• **Task**: Make an exact copy of the records, leaving out the images.

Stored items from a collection
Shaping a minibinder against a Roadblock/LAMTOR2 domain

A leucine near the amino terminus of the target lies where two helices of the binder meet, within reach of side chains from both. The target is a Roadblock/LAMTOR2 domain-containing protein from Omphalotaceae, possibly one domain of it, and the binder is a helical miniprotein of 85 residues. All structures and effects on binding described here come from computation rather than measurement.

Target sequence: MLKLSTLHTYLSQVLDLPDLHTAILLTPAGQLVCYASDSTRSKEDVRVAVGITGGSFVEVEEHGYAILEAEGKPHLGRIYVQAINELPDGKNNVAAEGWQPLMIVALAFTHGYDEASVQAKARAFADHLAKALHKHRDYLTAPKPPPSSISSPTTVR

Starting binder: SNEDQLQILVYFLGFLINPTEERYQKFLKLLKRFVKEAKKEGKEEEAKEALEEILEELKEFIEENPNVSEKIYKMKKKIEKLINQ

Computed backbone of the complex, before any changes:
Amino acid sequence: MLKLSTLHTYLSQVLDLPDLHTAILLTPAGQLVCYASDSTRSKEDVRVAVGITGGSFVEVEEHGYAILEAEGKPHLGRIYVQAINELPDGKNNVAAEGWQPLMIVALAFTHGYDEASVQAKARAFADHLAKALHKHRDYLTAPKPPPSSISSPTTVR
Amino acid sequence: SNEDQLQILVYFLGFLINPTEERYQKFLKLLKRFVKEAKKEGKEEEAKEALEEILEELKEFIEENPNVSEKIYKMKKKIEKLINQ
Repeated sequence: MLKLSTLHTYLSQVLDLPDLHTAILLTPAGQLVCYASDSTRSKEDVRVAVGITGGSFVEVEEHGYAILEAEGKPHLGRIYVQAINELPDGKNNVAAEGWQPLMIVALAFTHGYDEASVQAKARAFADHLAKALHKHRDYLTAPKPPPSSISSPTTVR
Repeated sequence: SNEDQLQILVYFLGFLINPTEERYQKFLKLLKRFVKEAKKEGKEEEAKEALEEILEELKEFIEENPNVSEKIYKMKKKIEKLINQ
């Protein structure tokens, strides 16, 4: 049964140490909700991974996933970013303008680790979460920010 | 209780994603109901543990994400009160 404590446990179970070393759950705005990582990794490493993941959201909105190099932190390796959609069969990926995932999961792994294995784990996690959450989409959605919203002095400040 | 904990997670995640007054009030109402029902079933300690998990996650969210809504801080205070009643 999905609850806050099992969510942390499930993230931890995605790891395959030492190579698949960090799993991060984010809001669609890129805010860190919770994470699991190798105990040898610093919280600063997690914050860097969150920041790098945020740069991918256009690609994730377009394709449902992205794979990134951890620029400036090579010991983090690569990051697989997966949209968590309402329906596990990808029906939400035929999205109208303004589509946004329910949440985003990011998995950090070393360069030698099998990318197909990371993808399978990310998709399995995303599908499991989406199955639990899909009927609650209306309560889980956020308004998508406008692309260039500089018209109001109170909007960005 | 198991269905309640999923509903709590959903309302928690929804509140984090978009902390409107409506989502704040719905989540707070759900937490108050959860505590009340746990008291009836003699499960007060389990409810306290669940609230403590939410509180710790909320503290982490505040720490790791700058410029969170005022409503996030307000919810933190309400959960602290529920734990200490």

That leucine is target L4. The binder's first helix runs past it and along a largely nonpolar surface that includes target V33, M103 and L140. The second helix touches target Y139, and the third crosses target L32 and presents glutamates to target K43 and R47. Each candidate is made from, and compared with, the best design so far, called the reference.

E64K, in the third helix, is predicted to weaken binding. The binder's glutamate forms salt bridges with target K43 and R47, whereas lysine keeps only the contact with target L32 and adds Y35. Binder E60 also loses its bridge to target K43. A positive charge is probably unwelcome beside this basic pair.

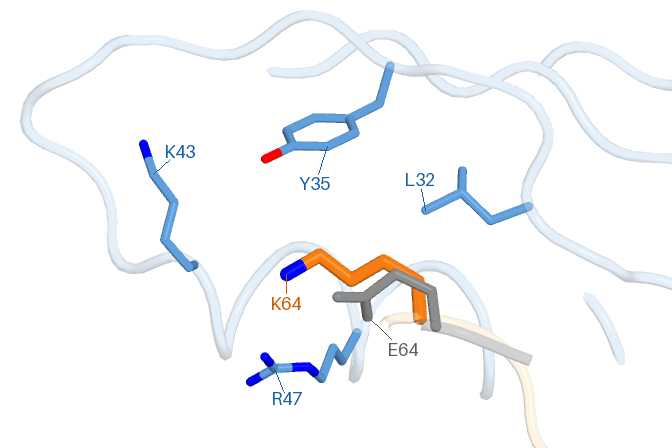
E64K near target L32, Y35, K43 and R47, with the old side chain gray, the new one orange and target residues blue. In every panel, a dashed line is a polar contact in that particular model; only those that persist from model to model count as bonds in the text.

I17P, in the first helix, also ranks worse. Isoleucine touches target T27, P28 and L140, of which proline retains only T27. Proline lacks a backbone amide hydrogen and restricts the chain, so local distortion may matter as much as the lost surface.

• **Expected answer**:
Shaping a minibinder against a Roadblock/LAMTOR2 domain

A leucine near the amino terminus of the target lies where two helices of the binder meet, within reach of side chains from both. The target is a Roadblock/LAMTOR2 domain-containing protein from Omphalotaceae, possibly one domain of it, and the binder is a helical miniprotein of 85 residues. All structures and effects on binding described here come from computation rather than measurement.

Target sequence: MLKLSTLHTYLSQVLDLPDLHTAILLTPAGQLVCYASDSTRSKEDVRVAVGITGGSFVEVEEHGYAILEAEGKPHLGRIYVQAINELPDGKNNVAAEGWQPLMIVALAFTHGYDEASVQAKARAFADHLAKALHKHRDYLTAPKPPPSSISSPTTVR

Starting binder: SNEDQLQILVYFLGFLINPTEERYQKFLKLLKRFVKEAKKEGKEEEAKEALEEILEELKEFIEENPNVSEKIYKMKKKIEKLINQ

Computed backbone of the complex, before any changes:
Amino acid sequence: MLKLSTLHTYLSQVLDLPDLHTAILLTPAGQLVCYASDSTRSKEDVRVAVGITGGSFVEVEEHGYAILEAEGKPHLGRIYVQAINELPDGKNNVAAEGWQPLMIVALAFTHGYDEASVQAKARAFADHLAKALHKHRDYLTAPKPPPSSISSPTTVR
Amino acid sequence: SNEDQLQILVYFLGFLINPTEERYQKFLKLLKRFVKEAKKEGKEEEAKEALEEILEELKEFIEENPNVSEKIYKMKKKIEKLINQ
Repeated sequence: MLKLSTLHTYLSQVLDLPDLHTAILLTPAGQLVCYASDSTRSKEDVRVAVGITGGSFVEVEEHGYAILEAEGKPHLGRIYVQAINELPDGKNNVAAEGWQPLMIVALAFTHGYDEASVQAKARAFADHLAKALHKHRDYLTAPKPPPSSISSPTTVR
Repeated sequence: SNEDQLQILVYFLGFLINPTEERYQKFLKLLKRFVKEAKKEGKEEEAKEALEEILEELKEFIEENPNVSEKIYKMKKKIEKLINQ
């Protein structure tokens, strides 16, 4: 049964140490909700991974996933970013303008680790979460920010 | 209780994603109901543990994400009160 404590446990179970070393759950705005990582990794490493993941959201909105190099932190390796959609069969990926995932999961792994294995784990996690959450989409959605919203002095400040 | 904990997670995640007054009030109402029902079933300690998990996650969210809504801080205070009643 999905609850806050099992969510942390499930993230931890995605790891395959030492190579698949960090799993991060984010809001669609890129805010860190919770994470699991190798105990040898610093919280600063997690914050860097969150920041790098945020740069991918256009690609994730377009394709449902992205794979990134951890620029400036090579010991983090690569990051697989997966949209968590309402329906596990990808029906939400035929999205109208303004589509946004329910949440985003990011998995950090070393360069030698099998990318197909990371993808399978990310998709399995995303599908499991989406199955639990899909009927609650209306309560889980956020308004998508406008692309260039500089018209109001109170909007960005 | 198991269905309640999923509903709590959903309302928690929804509140984090978009902390409107409506989502704040719905989540707070759900937490108050959860505590009340746990008291009836003699499960007060389990409810306290669940609230403590939410509180710790909320503290982490505040720490790791700058410029969170005022409503996030307000919810933190309400959960602290529920734990200490």

That leucine is target L4. The binder's first helix runs past it and along a largely nonpolar surface that includes target V33, M103 and L140. The second helix touches target Y139, and the third crosses target L32 and presents glutamates to target K43 and R47. Each candidate is made from, and compared with, the best design so far, called the reference.

E64K, in the third helix, is predicted to weaken binding. The binder's glutamate forms salt bridges with target K43 and R47, whereas lysine keeps only the contact with target L32 and adds Y35. Binder E60 also loses its bridge to target K43. A positive charge is probably unwelcome beside this basic pair.

E64K near target L32, Y35, K43 and R47, with the old side chain gray, the new one orange and target residues blue. In every panel, a dashed line is a polar contact in that particular model; only those that persist from model to model count as bonds in the text.

I17P, in the first helix, also ranks worse. Isoleucine touches target T27, P28 and L140, of which proline retains only T27. Proline lacks a backbone amide hydrogen and restricts the chain, so local distortion may matter as much as the lost surface.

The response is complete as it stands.